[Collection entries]
- Opening Delimiter -
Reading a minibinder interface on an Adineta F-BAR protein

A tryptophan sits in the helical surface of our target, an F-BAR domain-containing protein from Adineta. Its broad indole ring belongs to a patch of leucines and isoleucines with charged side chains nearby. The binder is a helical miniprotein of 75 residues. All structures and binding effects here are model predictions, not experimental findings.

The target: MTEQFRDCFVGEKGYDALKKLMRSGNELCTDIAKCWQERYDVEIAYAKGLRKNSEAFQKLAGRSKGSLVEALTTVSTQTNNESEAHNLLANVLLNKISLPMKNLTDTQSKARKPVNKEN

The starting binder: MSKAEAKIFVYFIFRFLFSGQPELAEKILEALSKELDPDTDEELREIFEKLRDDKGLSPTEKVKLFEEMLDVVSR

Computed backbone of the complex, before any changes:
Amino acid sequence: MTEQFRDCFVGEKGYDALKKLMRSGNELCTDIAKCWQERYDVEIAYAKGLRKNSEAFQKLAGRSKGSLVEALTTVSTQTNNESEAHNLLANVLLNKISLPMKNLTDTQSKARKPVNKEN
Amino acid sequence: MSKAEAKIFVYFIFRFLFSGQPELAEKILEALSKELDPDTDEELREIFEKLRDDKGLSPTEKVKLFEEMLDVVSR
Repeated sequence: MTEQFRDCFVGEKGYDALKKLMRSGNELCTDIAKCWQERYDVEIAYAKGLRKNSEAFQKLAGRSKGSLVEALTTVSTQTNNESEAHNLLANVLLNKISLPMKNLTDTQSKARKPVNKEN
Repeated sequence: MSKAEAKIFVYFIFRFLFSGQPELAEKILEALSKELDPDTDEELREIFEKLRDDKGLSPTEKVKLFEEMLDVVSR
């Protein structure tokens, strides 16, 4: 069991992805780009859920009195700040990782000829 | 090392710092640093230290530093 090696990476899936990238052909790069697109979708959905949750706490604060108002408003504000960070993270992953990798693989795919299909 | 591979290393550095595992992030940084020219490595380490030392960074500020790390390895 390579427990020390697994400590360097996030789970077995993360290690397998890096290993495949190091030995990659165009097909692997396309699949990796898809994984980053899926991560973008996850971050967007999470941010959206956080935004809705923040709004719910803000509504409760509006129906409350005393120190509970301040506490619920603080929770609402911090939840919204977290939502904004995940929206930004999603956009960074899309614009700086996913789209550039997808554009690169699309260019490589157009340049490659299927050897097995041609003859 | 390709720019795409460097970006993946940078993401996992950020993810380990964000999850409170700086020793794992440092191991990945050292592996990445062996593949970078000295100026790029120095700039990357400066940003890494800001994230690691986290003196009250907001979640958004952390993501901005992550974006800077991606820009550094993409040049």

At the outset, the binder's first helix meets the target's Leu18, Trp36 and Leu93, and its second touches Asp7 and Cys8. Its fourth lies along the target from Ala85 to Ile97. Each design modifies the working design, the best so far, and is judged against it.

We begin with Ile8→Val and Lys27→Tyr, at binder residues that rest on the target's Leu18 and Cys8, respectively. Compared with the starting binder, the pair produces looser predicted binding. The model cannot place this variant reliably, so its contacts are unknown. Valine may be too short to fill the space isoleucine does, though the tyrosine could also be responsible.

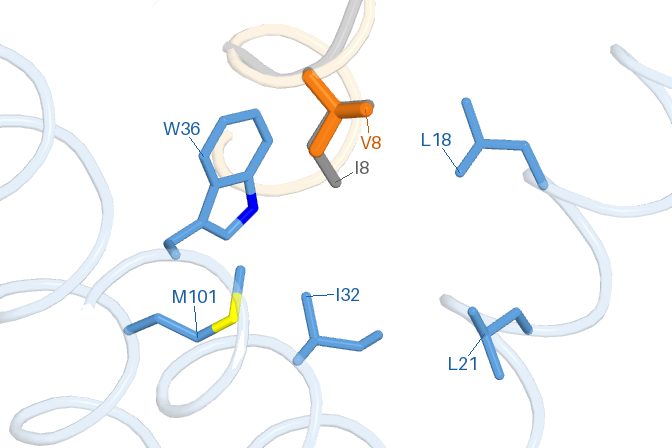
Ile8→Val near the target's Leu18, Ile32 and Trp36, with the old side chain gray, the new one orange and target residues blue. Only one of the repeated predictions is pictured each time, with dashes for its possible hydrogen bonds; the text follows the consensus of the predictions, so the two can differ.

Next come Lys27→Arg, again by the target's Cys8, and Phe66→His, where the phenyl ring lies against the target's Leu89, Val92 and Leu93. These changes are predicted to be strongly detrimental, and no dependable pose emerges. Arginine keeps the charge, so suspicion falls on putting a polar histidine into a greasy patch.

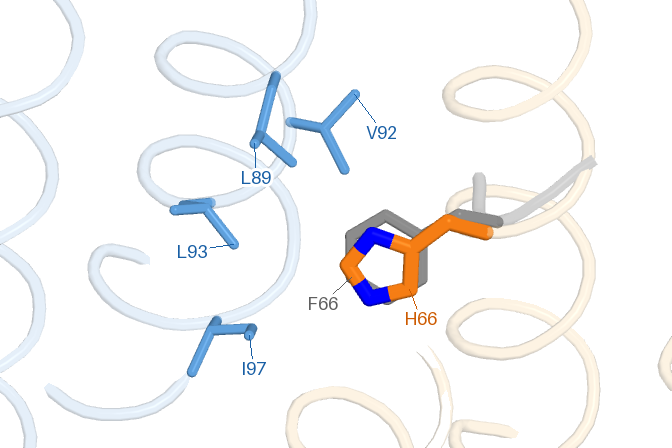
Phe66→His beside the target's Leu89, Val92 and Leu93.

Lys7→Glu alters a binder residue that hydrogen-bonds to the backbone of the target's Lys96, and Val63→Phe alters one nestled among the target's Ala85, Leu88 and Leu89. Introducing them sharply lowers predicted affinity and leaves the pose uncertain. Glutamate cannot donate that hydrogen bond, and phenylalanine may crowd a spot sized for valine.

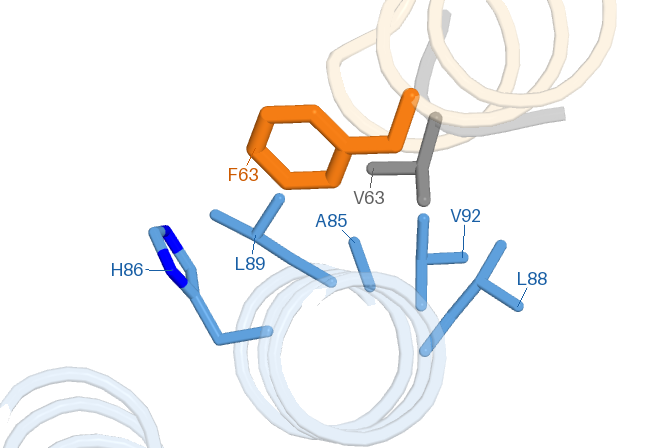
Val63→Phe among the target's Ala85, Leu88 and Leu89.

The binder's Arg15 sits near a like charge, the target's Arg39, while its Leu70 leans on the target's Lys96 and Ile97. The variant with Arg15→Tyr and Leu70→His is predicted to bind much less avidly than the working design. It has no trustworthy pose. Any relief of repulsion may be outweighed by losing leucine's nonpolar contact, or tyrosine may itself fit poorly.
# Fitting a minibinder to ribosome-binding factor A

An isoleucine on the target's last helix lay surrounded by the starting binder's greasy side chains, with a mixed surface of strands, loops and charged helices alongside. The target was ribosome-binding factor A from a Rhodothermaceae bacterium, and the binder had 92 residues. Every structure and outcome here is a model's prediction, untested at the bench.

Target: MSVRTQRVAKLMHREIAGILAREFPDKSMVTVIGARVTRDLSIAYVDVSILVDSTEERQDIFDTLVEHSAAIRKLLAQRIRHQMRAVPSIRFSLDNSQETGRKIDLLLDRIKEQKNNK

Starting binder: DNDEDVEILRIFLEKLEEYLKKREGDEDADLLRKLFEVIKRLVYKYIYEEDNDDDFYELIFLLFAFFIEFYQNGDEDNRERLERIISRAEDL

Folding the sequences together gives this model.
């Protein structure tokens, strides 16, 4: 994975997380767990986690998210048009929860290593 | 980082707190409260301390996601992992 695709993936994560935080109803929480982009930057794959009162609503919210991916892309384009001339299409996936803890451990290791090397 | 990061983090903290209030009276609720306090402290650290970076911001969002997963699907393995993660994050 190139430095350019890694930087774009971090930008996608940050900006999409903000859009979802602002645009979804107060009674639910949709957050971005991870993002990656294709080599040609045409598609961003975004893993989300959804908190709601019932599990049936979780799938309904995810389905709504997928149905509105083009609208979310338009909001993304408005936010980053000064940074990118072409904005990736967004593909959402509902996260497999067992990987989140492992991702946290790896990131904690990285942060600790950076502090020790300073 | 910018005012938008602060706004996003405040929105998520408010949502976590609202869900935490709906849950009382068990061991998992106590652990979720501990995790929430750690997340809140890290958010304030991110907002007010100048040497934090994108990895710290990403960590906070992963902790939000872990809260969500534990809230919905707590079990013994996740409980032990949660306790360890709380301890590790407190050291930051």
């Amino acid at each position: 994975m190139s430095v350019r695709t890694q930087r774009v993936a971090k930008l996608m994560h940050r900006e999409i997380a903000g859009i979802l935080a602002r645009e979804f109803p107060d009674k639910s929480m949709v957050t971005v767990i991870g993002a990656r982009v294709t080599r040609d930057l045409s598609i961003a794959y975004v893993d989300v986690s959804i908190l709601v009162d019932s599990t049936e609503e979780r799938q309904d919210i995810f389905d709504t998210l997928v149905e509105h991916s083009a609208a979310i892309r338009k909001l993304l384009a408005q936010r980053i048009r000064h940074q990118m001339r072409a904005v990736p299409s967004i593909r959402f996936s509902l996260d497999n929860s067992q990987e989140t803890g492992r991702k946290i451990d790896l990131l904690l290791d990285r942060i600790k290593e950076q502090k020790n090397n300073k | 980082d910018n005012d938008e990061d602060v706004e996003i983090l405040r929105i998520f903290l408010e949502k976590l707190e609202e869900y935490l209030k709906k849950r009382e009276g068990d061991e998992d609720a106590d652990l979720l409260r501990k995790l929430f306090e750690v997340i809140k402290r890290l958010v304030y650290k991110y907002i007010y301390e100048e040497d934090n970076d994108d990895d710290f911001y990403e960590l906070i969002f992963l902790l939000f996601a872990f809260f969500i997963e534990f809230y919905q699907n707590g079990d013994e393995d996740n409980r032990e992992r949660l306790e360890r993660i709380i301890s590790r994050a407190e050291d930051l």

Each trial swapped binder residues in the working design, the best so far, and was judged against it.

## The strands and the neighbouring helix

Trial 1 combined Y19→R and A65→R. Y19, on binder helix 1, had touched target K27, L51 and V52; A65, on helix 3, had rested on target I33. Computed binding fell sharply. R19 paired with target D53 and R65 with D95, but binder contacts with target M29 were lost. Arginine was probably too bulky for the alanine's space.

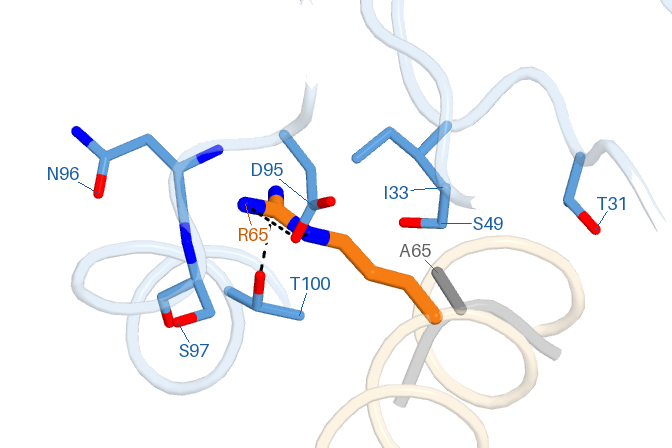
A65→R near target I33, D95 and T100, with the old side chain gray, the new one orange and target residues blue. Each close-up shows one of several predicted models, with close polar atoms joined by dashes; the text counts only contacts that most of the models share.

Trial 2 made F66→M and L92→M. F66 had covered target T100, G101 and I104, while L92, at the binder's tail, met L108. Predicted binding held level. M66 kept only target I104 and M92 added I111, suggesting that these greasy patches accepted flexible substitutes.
- Closing Delimiter -
# ASSIGNMENT
Where a line of the data above includes "blue", copy that line.

# OUTPUT BELOW
Ile8→Val near the target's Leu18, Ile32 and Trp36, with the old side chain gray, the new one orange and target residues blue. Only one of the repeated predictions is pictured each time, with dashes for its possible hydrogen bonds; the text follows the consensus of the predictions, so the two can differ.
A65→R near target I33, D95 and T100, with the old side chain gray, the new one orange and target residues blue. Each close-up shows one of several predicted models, with close polar atoms joined by dashes; the text counts only contacts that most of the models share.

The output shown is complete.